Cerramos la jornada contemplando —por casualidad— un espectáculo de fuentes, luces y sonido.

«Don't join or follow a movement, but be a movement of one.» (George Bruno.)

Al día siguiente, nos levantamos temprano y desayunamos en Paul, una franquicia que M2 ya había visitado cuando vivió en Londres.

La recepcionista del hotel pide un taxi que nos lleva a la Estación de Bucarest Nord.

El tren es bastante correcto en lo que se refiere a limpieza, comodidad —los vagones de primera clase, al menos— y velocidad.

Tenemos, eso sí, un problema: M2 está muerta de sed. Y el tren no cuenta ni con cafetería, ni con máquinas expendedoras. (Iba a escribir «máquinas de vending», pero un fogonazo de lucidez ha impedido que perpetre semejante cursilada.)

—¿Quieres agua? —pregunta en inglés una de las tías que tenemos en los asientos enfrentados de delante—. Tengo dos botellas.

Le ofrece una a M2.

—No, gracias. —Sonríe M2.

Aquí el asunto es que M2 no sabe si la mujer ha bebido de esa botella. Ignora si sus babas han mancillado el plástico transparente.

M2 tiene sed. Pero también escrúpulos.

Así es como el trayecto a Constanza se convierte en un juego consistente en adivinar —en función del nivel del agua— si la mujer ha bebido o no.

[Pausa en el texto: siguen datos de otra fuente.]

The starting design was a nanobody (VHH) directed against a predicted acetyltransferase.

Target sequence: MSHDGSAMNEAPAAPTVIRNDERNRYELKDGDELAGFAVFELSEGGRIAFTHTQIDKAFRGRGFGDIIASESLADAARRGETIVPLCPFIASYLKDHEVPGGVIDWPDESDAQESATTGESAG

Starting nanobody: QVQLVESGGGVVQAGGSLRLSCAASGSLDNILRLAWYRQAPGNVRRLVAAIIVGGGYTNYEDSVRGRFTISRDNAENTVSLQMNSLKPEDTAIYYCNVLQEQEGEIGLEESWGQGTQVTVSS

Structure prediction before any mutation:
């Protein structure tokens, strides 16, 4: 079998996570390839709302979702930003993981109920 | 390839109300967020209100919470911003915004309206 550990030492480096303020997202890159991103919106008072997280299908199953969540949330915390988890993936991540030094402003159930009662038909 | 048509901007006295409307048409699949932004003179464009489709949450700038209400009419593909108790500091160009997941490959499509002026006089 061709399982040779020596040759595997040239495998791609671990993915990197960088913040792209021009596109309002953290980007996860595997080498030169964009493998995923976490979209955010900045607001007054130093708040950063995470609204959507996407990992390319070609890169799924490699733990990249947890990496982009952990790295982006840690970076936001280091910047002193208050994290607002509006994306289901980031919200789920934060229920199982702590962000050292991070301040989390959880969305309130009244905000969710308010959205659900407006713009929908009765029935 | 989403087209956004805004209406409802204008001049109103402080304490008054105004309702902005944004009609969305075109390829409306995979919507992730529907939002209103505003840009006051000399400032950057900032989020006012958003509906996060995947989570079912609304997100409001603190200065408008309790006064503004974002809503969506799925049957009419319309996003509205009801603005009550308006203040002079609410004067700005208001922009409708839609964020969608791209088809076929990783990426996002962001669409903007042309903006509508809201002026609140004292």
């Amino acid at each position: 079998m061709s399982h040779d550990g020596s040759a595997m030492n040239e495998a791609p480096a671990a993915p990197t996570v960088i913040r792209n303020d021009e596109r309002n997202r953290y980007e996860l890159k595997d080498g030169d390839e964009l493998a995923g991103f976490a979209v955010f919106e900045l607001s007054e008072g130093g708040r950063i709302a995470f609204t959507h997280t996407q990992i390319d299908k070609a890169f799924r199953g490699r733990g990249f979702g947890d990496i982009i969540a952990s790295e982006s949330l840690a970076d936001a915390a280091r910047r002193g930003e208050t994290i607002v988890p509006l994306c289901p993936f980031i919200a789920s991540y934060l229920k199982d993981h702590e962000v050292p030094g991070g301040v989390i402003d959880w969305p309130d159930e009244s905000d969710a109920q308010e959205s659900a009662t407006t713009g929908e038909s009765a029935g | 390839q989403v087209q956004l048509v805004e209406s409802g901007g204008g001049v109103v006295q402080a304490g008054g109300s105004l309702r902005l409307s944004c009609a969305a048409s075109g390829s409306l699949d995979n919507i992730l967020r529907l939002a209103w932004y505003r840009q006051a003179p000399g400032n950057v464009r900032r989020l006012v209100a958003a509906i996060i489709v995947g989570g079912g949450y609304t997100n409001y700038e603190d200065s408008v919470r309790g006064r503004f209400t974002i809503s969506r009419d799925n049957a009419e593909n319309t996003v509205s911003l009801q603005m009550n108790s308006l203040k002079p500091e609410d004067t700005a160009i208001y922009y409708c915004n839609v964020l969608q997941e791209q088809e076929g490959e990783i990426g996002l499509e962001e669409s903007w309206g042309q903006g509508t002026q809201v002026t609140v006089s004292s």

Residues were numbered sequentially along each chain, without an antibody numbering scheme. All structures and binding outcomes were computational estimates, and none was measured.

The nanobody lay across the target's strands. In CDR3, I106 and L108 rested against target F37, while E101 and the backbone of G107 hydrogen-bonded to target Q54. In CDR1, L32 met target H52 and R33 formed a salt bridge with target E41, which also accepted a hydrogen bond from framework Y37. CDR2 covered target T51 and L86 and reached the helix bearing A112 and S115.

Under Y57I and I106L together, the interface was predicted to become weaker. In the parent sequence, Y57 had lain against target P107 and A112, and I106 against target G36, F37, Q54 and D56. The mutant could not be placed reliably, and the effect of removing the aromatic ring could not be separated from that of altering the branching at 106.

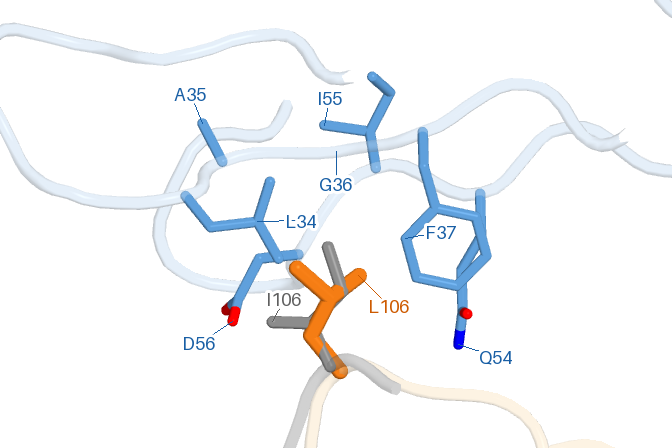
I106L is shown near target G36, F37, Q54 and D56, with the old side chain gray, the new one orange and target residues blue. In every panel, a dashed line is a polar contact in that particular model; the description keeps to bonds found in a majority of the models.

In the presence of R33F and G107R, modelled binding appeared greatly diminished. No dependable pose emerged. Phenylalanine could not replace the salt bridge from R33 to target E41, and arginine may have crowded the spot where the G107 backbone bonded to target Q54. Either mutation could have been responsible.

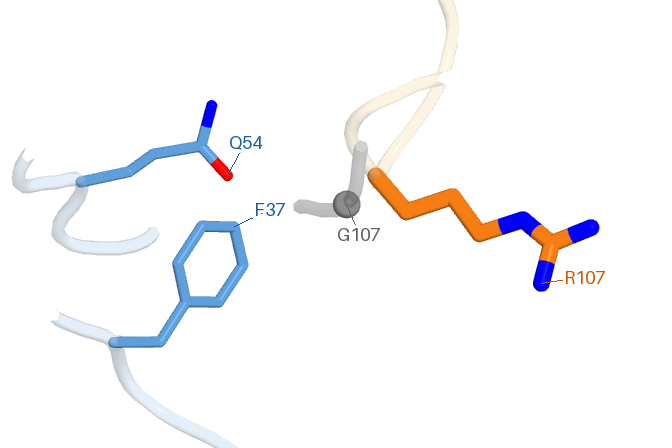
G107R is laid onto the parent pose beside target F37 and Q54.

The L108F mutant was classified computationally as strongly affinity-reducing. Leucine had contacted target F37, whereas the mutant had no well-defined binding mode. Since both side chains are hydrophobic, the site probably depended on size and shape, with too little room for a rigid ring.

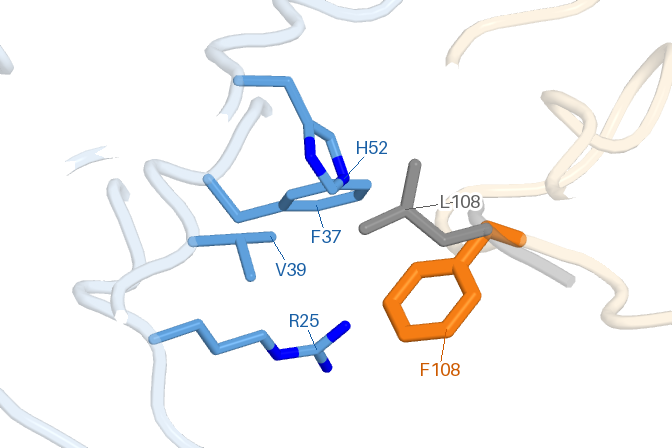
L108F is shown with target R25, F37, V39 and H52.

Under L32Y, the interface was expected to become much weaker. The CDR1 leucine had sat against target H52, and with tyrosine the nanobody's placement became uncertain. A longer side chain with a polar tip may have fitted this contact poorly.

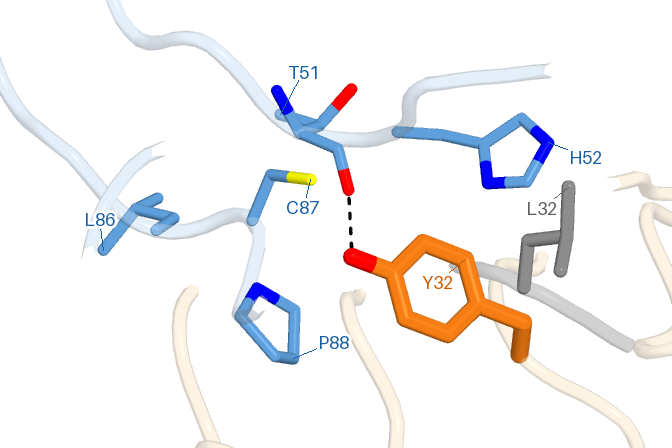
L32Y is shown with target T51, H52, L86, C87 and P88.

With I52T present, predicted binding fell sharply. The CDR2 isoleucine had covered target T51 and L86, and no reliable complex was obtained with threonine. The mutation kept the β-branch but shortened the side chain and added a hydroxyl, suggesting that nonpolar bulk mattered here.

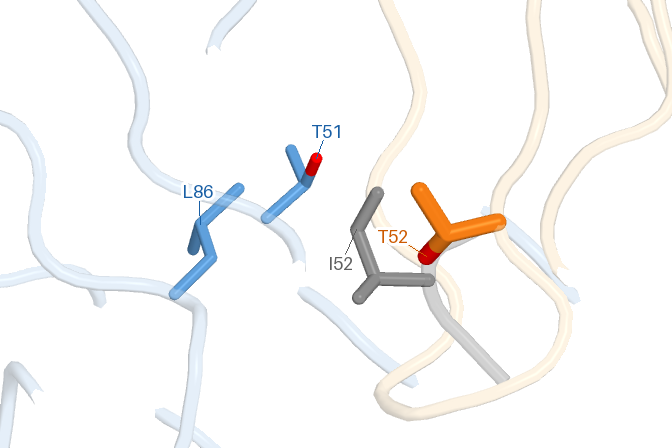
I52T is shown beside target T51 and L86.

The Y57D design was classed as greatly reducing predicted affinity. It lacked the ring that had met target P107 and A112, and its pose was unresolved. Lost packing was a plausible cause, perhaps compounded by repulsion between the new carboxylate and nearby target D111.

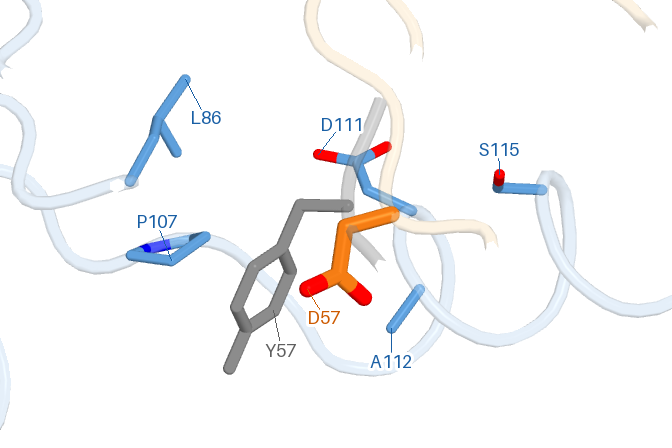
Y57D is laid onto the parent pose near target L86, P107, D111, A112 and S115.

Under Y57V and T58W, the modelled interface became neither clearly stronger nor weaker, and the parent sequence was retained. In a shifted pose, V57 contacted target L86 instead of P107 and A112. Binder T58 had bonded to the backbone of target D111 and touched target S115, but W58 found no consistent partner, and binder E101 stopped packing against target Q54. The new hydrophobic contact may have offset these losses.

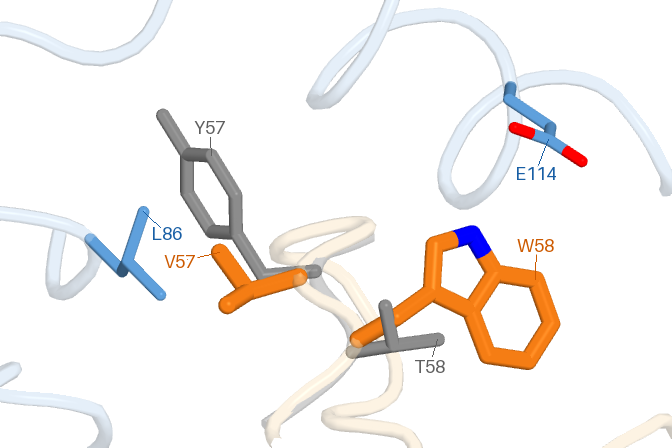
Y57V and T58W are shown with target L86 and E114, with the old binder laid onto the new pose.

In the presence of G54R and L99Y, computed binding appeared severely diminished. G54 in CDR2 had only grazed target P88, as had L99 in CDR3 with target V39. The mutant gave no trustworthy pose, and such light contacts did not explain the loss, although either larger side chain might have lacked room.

Miramos en derredor, cotejamos la botella en cuestión con las de otros pasajeros, volvemos a mirar… La duda se perpetúa durante una hora larga. Incluso M2 hace una tentativa de coger la botella. Pero no se decide: la rechazó cuando se la ofrecieron, ha permanecido sobre la mesa, y ahora siente que ya no tiene derecho a apropiarse de ella.

Dejamos el equipaje en la amplísima habitación del hotel de Constanza, nos ponemos el bañador, y bajamos a la playa.

El Mar Negro sólo tiene de negro el primer metro. El color se debe a la concentración de minúsculas algas. El resto del Mar Negro es verde.

Nos adentramos en sus aguas. Por más que avanzamos, no terminan nunca de cubrirnos.